- _The problem_: Write out the records that appear below, verbatim and complete, but without pictures.
Input data Block Start
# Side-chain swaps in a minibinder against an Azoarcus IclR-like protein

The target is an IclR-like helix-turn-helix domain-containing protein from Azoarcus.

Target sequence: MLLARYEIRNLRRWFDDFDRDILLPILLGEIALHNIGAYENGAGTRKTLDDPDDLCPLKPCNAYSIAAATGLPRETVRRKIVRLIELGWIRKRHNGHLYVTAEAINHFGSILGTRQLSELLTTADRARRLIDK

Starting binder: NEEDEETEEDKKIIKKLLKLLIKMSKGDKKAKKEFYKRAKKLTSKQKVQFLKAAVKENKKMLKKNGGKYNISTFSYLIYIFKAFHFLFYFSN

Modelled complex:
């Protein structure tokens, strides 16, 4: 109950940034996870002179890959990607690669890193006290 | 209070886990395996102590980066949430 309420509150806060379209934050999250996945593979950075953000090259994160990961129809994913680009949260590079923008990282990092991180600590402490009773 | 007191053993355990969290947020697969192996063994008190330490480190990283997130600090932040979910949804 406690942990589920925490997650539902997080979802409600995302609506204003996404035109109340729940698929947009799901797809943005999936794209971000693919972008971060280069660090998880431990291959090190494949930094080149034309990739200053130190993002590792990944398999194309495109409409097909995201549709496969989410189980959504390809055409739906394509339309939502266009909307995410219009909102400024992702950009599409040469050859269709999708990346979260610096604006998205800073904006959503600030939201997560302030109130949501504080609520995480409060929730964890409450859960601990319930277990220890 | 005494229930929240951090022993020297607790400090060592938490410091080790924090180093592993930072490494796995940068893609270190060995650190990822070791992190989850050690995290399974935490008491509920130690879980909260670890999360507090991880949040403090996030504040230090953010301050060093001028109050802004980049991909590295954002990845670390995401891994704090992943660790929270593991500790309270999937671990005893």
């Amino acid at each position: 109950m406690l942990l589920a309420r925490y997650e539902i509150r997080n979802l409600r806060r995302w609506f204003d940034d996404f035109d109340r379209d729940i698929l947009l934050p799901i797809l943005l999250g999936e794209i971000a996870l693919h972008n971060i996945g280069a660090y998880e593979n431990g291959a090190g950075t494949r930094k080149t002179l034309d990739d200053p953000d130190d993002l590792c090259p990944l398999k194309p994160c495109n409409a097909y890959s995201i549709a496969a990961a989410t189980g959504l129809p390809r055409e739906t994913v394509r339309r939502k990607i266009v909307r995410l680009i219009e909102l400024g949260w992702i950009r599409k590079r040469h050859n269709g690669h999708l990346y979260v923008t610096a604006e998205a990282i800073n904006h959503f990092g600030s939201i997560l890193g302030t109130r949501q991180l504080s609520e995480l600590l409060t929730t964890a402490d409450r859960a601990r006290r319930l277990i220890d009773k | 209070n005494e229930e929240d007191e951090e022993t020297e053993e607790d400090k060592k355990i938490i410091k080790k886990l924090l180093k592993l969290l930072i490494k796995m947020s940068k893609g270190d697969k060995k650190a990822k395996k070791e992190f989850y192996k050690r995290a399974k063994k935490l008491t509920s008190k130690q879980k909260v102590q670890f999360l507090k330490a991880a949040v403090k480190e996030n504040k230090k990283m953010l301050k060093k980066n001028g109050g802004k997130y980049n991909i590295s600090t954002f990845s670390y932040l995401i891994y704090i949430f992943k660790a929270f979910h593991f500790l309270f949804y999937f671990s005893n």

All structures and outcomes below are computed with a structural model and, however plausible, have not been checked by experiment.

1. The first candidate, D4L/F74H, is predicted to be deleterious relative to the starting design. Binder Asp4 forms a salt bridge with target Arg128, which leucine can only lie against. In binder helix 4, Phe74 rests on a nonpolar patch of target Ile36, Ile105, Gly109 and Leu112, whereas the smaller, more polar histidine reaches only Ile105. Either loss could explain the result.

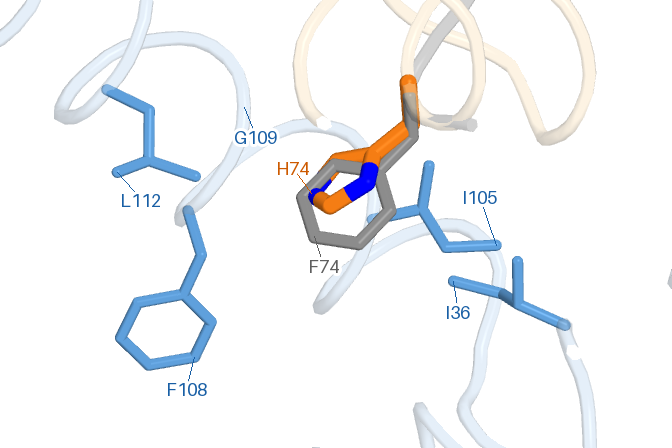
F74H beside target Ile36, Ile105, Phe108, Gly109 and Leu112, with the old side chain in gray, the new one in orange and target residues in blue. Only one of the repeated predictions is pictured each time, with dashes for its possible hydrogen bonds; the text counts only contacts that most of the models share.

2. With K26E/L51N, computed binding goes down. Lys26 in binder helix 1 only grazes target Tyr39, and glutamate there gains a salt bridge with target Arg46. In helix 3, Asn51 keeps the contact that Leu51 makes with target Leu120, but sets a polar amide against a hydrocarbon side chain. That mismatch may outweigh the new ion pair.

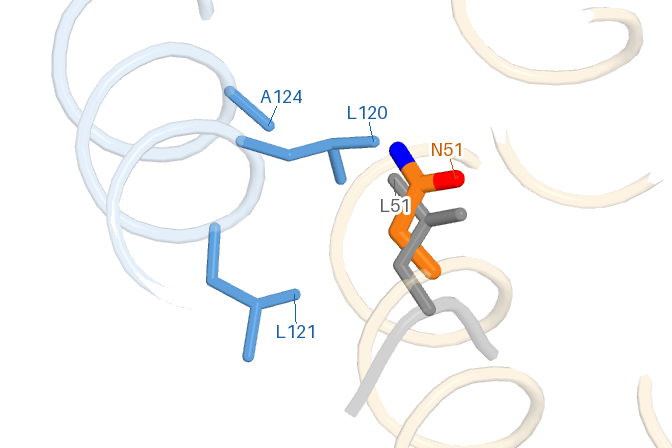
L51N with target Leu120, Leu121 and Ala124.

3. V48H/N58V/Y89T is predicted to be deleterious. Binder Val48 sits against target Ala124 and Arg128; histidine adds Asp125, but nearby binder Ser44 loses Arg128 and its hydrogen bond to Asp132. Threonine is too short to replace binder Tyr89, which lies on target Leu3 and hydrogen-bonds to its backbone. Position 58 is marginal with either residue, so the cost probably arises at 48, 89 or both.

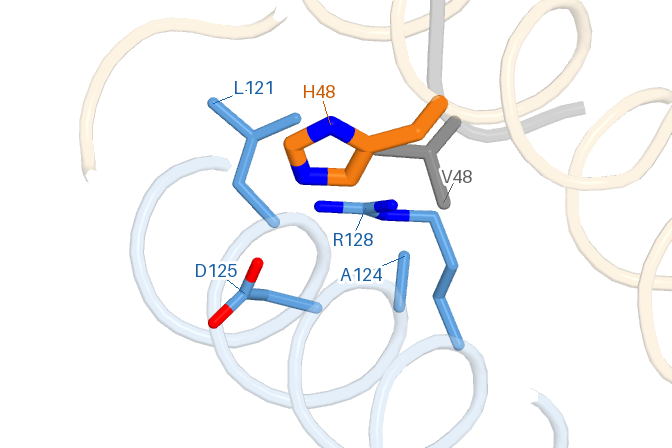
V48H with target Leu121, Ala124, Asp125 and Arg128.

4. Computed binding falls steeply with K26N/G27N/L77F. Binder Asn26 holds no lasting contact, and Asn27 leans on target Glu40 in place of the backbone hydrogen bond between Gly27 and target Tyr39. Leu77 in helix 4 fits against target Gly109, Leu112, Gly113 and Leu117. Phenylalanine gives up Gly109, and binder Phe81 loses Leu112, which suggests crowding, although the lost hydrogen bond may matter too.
Input data Block End
- _Result of this task_:
# Side-chain swaps in a minibinder against an Azoarcus IclR-like protein

The target is an IclR-like helix-turn-helix domain-containing protein from Azoarcus.

Target sequence: MLLARYEIRNLRRWFDDFDRDILLPILLGEIALHNIGAYENGAGTRKTLDDPDDLCPLKPCNAYSIAAATGLPRETVRRKIVRLIELGWIRKRHNGHLYVTAEAINHFGSILGTRQLSELLTTADRARRLIDK

Starting binder: NEEDEETEEDKKIIKKLLKLLIKMSKGDKKAKKEFYKRAKKLTSKQKVQFLKAAVKENKKMLKKNGGKYNISTFSYLIYIFKAFHFLFYFSN

Modelled complex:
């Protein structure tokens, strides 16, 4: 109950940034996870002179890959990607690669890193006290 | 209070886990395996102590980066949430 309420509150806060379209934050999250996945593979950075953000090259994160990961129809994913680009949260590079923008990282990092991180600590402490009773 | 007191053993355990969290947020697969192996063994008190330490480190990283997130600090932040979910949804 406690942990589920925490997650539902997080979802409600995302609506204003996404035109109340729940698929947009799901797809943005999936794209971000693919972008971060280069660090998880431990291959090190494949930094080149034309990739200053130190993002590792990944398999194309495109409409097909995201549709496969989410189980959504390809055409739906394509339309939502266009909307995410219009909102400024992702950009599409040469050859269709999708990346979260610096604006998205800073904006959503600030939201997560302030109130949501504080609520995480409060929730964890409450859960601990319930277990220890 | 005494229930929240951090022993020297607790400090060592938490410091080790924090180093592993930072490494796995940068893609270190060995650190990822070791992190989850050690995290399974935490008491509920130690879980909260670890999360507090991880949040403090996030504040230090953010301050060093001028109050802004980049991909590295954002990845670390995401891994704090992943660790929270593991500790309270999937671990005893």
């Amino acid at each position: 109950m406690l942990l589920a309420r925490y997650e539902i509150r997080n979802l409600r806060r995302w609506f204003d940034d996404f035109d109340r379209d729940i698929l947009l934050p799901i797809l943005l999250g999936e794209i971000a996870l693919h972008n971060i996945g280069a660090y998880e593979n431990g291959a090190g950075t494949r930094k080149t002179l034309d990739d200053p953000d130190d993002l590792c090259p990944l398999k194309p994160c495109n409409a097909y890959s995201i549709a496969a990961a989410t189980g959504l129809p390809r055409e739906t994913v394509r339309r939502k990607i266009v909307r995410l680009i219009e909102l400024g949260w992702i950009r599409k590079r040469h050859n269709g690669h999708l990346y979260v923008t610096a604006e998205a990282i800073n904006h959503f990092g600030s939201i997560l890193g302030t109130r949501q991180l504080s609520e995480l600590l409060t929730t964890a402490d409450r859960a601990r006290r319930l277990i220890d009773k | 209070n005494e229930e929240d007191e951090e022993t020297e053993e607790d400090k060592k355990i938490i410091k080790k886990l924090l180093k592993l969290l930072i490494k796995m947020s940068k893609g270190d697969k060995k650190a990822k395996k070791e992190f989850y192996k050690r995290a399974k063994k935490l008491t509920s008190k130690q879980k909260v102590q670890f999360l507090k330490a991880a949040v403090k480190e996030n504040k230090k990283m953010l301050k060093k980066n001028g109050g802004k997130y980049n991909i590295s600090t954002f990845s670390y932040l995401i891994y704090i949430f992943k660790a929270f979910h593991f500790l309270f949804y999937f671990s005893n």

All structures and outcomes below are computed with a structural model and, however plausible, have not been checked by experiment.

1. The first candidate, D4L/F74H, is predicted to be deleterious relative to the starting design. Binder Asp4 forms a salt bridge with target Arg128, which leucine can only lie against. In binder helix 4, Phe74 rests on a nonpolar patch of target Ile36, Ile105, Gly109 and Leu112, whereas the smaller, more polar histidine reaches only Ile105. Either loss could explain the result.

F74H beside target Ile36, Ile105, Phe108, Gly109 and Leu112, with the old side chain in gray, the new one in orange and target residues in blue. Only one of the repeated predictions is pictured each time, with dashes for its possible hydrogen bonds; the text counts only contacts that most of the models share.

2. With K26E/L51N, computed binding goes down. Lys26 in binder helix 1 only grazes target Tyr39, and glutamate there gains a salt bridge with target Arg46. In helix 3, Asn51 keeps the contact that Leu51 makes with target Leu120, but sets a polar amide against a hydrocarbon side chain. That mismatch may outweigh the new ion pair.

L51N with target Leu120, Leu121 and Ala124.

3. V48H/N58V/Y89T is predicted to be deleterious. Binder Val48 sits against target Ala124 and Arg128; histidine adds Asp125, but nearby binder Ser44 loses Arg128 and its hydrogen bond to Asp132. Threonine is too short to replace binder Tyr89, which lies on target Leu3 and hydrogen-bonds to its backbone. Position 58 is marginal with either residue, so the cost probably arises at 48, 89 or both.

V48H with target Leu121, Ala124, Asp125 and Arg128.

4. Computed binding falls steeply with K26N/G27N/L77F. Binder Asn26 holds no lasting contact, and Asn27 leans on target Glu40 in place of the backbone hydrogen bond between Gly27 and target Tyr39. Leu77 in helix 4 fits against target Gly109, Leu112, Gly113 and Leu117. Phenylalanine gives up Gly109, and binder Phe81 loses Leu112, which suggests crowding, although the lost hydrogen bond may matter too.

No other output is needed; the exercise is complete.